*Exercise aim*:
Word for word, copy the records and drop the pictures.

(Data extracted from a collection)
____
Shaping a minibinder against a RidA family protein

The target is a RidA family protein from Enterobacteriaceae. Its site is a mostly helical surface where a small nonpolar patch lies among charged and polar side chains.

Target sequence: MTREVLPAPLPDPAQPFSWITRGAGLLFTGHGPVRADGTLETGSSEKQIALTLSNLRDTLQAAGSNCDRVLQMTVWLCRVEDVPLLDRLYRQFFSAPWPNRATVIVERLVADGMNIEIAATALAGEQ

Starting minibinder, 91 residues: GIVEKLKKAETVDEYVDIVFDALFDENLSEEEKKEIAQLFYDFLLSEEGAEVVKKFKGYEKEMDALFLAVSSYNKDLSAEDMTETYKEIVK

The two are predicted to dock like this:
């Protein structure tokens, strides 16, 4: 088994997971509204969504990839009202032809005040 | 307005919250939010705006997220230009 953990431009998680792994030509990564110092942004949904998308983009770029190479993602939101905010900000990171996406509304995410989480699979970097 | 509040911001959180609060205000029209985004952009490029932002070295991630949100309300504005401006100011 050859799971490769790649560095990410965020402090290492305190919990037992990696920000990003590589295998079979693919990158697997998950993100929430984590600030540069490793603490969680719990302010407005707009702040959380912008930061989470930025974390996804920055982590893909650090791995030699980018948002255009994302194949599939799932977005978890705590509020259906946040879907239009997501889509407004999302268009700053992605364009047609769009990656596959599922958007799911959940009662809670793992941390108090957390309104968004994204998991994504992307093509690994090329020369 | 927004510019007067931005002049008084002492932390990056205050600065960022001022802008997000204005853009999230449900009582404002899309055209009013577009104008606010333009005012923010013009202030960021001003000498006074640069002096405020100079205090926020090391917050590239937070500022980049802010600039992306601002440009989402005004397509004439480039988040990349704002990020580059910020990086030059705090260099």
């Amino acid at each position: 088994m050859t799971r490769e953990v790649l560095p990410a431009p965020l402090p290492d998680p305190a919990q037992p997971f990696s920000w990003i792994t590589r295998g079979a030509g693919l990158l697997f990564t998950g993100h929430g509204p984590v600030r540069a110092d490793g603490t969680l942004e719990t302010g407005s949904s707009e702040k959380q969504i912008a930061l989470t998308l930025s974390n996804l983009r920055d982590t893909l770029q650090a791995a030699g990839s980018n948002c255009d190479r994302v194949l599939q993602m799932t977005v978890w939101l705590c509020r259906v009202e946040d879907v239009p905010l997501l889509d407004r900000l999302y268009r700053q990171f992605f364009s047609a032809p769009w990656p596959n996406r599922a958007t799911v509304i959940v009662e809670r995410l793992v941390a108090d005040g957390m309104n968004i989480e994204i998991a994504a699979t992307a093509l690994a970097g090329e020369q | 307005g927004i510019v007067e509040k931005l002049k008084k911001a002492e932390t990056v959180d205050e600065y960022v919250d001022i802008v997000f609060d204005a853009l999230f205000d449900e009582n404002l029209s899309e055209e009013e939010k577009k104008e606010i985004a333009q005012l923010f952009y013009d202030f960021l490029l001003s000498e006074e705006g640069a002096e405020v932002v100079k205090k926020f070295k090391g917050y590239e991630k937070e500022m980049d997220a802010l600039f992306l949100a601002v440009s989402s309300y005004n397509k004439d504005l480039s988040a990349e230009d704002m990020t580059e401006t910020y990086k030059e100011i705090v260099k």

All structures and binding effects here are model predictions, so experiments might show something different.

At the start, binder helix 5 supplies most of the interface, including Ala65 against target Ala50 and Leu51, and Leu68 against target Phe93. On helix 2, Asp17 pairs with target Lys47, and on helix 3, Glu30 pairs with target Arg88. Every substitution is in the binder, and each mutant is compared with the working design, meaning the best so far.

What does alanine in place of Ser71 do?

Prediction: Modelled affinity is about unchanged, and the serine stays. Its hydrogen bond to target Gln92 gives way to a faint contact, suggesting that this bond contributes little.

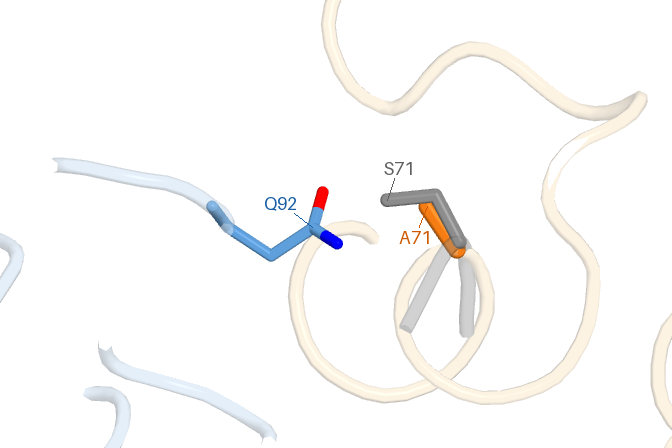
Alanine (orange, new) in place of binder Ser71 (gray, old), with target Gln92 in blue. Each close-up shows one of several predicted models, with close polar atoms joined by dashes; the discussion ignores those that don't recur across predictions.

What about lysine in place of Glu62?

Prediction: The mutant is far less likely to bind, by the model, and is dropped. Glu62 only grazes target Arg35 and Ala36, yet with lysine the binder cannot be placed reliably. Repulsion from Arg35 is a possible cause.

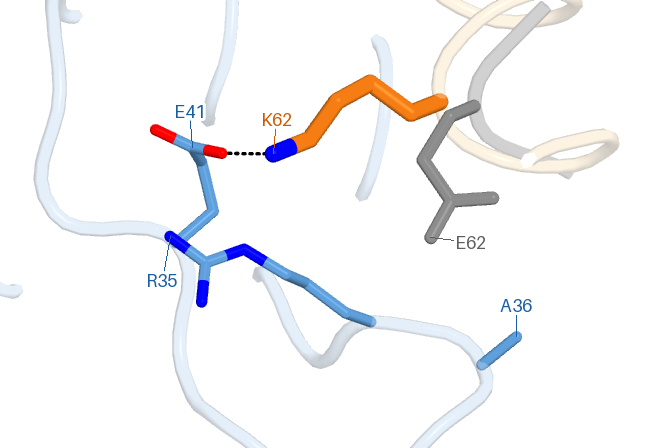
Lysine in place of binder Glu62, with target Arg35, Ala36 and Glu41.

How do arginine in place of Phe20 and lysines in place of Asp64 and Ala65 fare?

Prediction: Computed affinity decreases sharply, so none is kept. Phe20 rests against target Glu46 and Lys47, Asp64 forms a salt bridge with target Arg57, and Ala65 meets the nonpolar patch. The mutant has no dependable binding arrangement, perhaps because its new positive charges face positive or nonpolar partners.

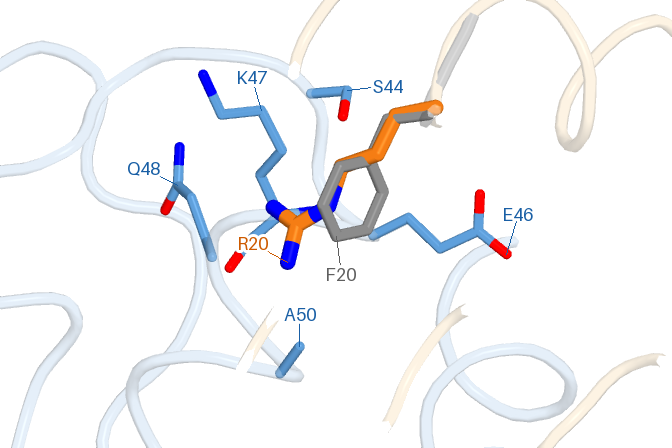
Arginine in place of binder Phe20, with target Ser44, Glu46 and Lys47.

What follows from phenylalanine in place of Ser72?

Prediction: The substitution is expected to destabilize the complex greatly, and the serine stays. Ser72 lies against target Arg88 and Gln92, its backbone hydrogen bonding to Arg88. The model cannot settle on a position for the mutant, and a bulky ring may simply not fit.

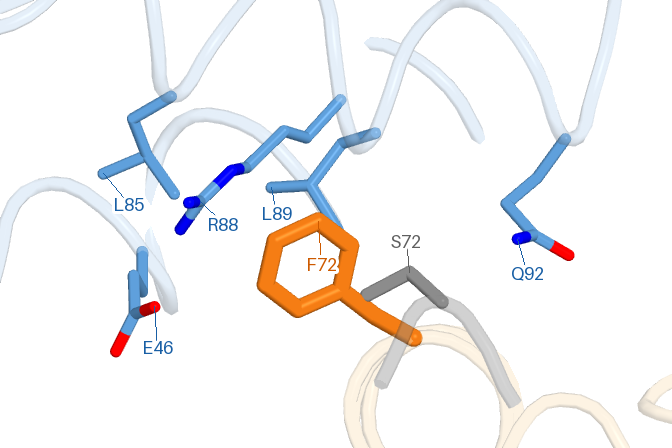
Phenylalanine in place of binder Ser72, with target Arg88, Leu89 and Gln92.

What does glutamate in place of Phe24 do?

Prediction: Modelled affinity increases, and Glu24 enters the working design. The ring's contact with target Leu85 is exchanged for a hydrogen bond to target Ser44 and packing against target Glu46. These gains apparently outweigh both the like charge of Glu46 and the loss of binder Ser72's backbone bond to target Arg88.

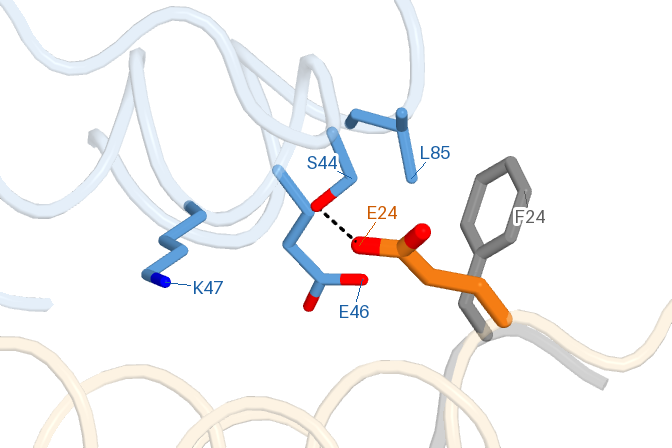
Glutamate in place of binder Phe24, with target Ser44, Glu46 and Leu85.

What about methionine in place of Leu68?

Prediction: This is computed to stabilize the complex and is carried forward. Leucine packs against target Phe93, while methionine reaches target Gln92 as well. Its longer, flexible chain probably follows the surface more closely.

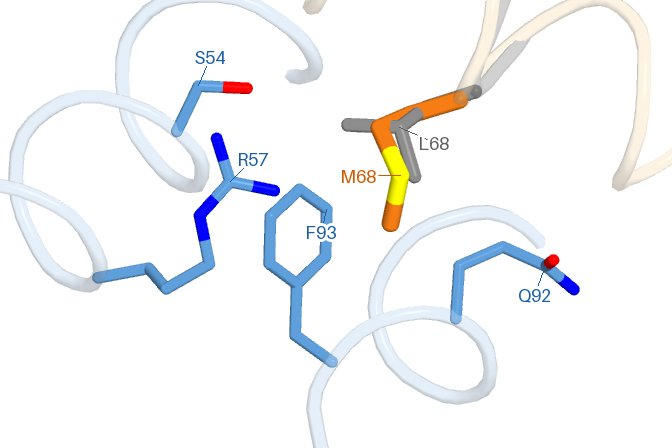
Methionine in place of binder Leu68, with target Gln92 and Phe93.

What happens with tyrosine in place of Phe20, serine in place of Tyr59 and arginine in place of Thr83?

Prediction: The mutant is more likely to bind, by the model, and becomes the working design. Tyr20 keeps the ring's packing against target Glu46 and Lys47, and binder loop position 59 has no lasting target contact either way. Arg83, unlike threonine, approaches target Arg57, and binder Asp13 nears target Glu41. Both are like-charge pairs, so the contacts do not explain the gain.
____
*Exercise answer*:
Shaping a minibinder against a RidA family protein

The target is a RidA family protein from Enterobacteriaceae. Its site is a mostly helical surface where a small nonpolar patch lies among charged and polar side chains.

Target sequence: MTREVLPAPLPDPAQPFSWITRGAGLLFTGHGPVRADGTLETGSSEKQIALTLSNLRDTLQAAGSNCDRVLQMTVWLCRVEDVPLLDRLYRQFFSAPWPNRATVIVERLVADGMNIEIAATALAGEQ

Starting minibinder, 91 residues: GIVEKLKKAETVDEYVDIVFDALFDENLSEEEKKEIAQLFYDFLLSEEGAEVVKKFKGYEKEMDALFLAVSSYNKDLSAEDMTETYKEIVK

The two are predicted to dock like this:
């Protein structure tokens, strides 16, 4: 088994997971509204969504990839009202032809005040 | 307005919250939010705006997220230009 953990431009998680792994030509990564110092942004949904998308983009770029190479993602939101905010900000990171996406509304995410989480699979970097 | 509040911001959180609060205000029209985004952009490029932002070295991630949100309300504005401006100011 050859799971490769790649560095990410965020402090290492305190919990037992990696920000990003590589295998079979693919990158697997998950993100929430984590600030540069490793603490969680719990302010407005707009702040959380912008930061989470930025974390996804920055982590893909650090791995030699980018948002255009994302194949599939799932977005978890705590509020259906946040879907239009997501889509407004999302268009700053992605364009047609769009990656596959599922958007799911959940009662809670793992941390108090957390309104968004994204998991994504992307093509690994090329020369 | 927004510019007067931005002049008084002492932390990056205050600065960022001022802008997000204005853009999230449900009582404002899309055209009013577009104008606010333009005012923010013009202030960021001003000498006074640069002096405020100079205090926020090391917050590239937070500022980049802010600039992306601002440009989402005004397509004439480039988040990349704002990020580059910020990086030059705090260099």
């Amino acid at each position: 088994m050859t799971r490769e953990v790649l560095p990410a431009p965020l402090p290492d998680p305190a919990q037992p997971f990696s920000w990003i792994t590589r295998g079979a030509g693919l990158l697997f990564t998950g993100h929430g509204p984590v600030r540069a110092d490793g603490t969680l942004e719990t302010g407005s949904s707009e702040k959380q969504i912008a930061l989470t998308l930025s974390n996804l983009r920055d982590t893909l770029q650090a791995a030699g990839s980018n948002c255009d190479r994302v194949l599939q993602m799932t977005v978890w939101l705590c509020r259906v009202e946040d879907v239009p905010l997501l889509d407004r900000l999302y268009r700053q990171f992605f364009s047609a032809p769009w990656p596959n996406r599922a958007t799911v509304i959940v009662e809670r995410l793992v941390a108090d005040g957390m309104n968004i989480e994204i998991a994504a699979t992307a093509l690994a970097g090329e020369q | 307005g927004i510019v007067e509040k931005l002049k008084k911001a002492e932390t990056v959180d205050e600065y960022v919250d001022i802008v997000f609060d204005a853009l999230f205000d449900e009582n404002l029209s899309e055209e009013e939010k577009k104008e606010i985004a333009q005012l923010f952009y013009d202030f960021l490029l001003s000498e006074e705006g640069a002096e405020v932002v100079k205090k926020f070295k090391g917050y590239e991630k937070e500022m980049d997220a802010l600039f992306l949100a601002v440009s989402s309300y005004n397509k004439d504005l480039s988040a990349e230009d704002m990020t580059e401006t910020y990086k030059e100011i705090v260099k």

All structures and binding effects here are model predictions, so experiments might show something different.

At the start, binder helix 5 supplies most of the interface, including Ala65 against target Ala50 and Leu51, and Leu68 against target Phe93. On helix 2, Asp17 pairs with target Lys47, and on helix 3, Glu30 pairs with target Arg88. Every substitution is in the binder, and each mutant is compared with the working design, meaning the best so far.

What does alanine in place of Ser71 do?

Prediction: Modelled affinity is about unchanged, and the serine stays. Its hydrogen bond to target Gln92 gives way to a faint contact, suggesting that this bond contributes little.

Alanine (orange, new) in place of binder Ser71 (gray, old), with target Gln92 in blue. Each close-up shows one of several predicted models, with close polar atoms joined by dashes; the discussion ignores those that don't recur across predictions.

What about lysine in place of Glu62?

Prediction: The mutant is far less likely to bind, by the model, and is dropped. Glu62 only grazes target Arg35 and Ala36, yet with lysine the binder cannot be placed reliably. Repulsion from Arg35 is a possible cause.

Lysine in place of binder Glu62, with target Arg35, Ala36 and Glu41.

How do arginine in place of Phe20 and lysines in place of Asp64 and Ala65 fare?

Prediction: Computed affinity decreases sharply, so none is kept. Phe20 rests against target Glu46 and Lys47, Asp64 forms a salt bridge with target Arg57, and Ala65 meets the nonpolar patch. The mutant has no dependable binding arrangement, perhaps because its new positive charges face positive or nonpolar partners.

Arginine in place of binder Phe20, with target Ser44, Glu46 and Lys47.

What follows from phenylalanine in place of Ser72?

Prediction: The substitution is expected to destabilize the complex greatly, and the serine stays. Ser72 lies against target Arg88 and Gln92, its backbone hydrogen bonding to Arg88. The model cannot settle on a position for the mutant, and a bulky ring may simply not fit.

Phenylalanine in place of binder Ser72, with target Arg88, Leu89 and Gln92.

What does glutamate in place of Phe24 do?

Prediction: Modelled affinity increases, and Glu24 enters the working design. The ring's contact with target Leu85 is exchanged for a hydrogen bond to target Ser44 and packing against target Glu46. These gains apparently outweigh both the like charge of Glu46 and the loss of binder Ser72's backbone bond to target Arg88.

Glutamate in place of binder Phe24, with target Ser44, Glu46 and Leu85.

What about methionine in place of Leu68?

Prediction: This is computed to stabilize the complex and is carried forward. Leucine packs against target Phe93, while methionine reaches target Gln92 as well. Its longer, flexible chain probably follows the surface more closely.

Methionine in place of binder Leu68, with target Gln92 and Phe93.

What happens with tyrosine in place of Phe20, serine in place of Tyr59 and arginine in place of Thr83?

Prediction: The mutant is more likely to bind, by the model, and becomes the working design. Tyr20 keeps the ring's packing against target Glu46 and Lys47, and binder loop position 59 has no lasting target contact either way. Arg83, unlike threonine, approaches target Arg57, and binder Asp13 nears target Glu41. Both are like-charge pairs, so the contacts do not explain the gain.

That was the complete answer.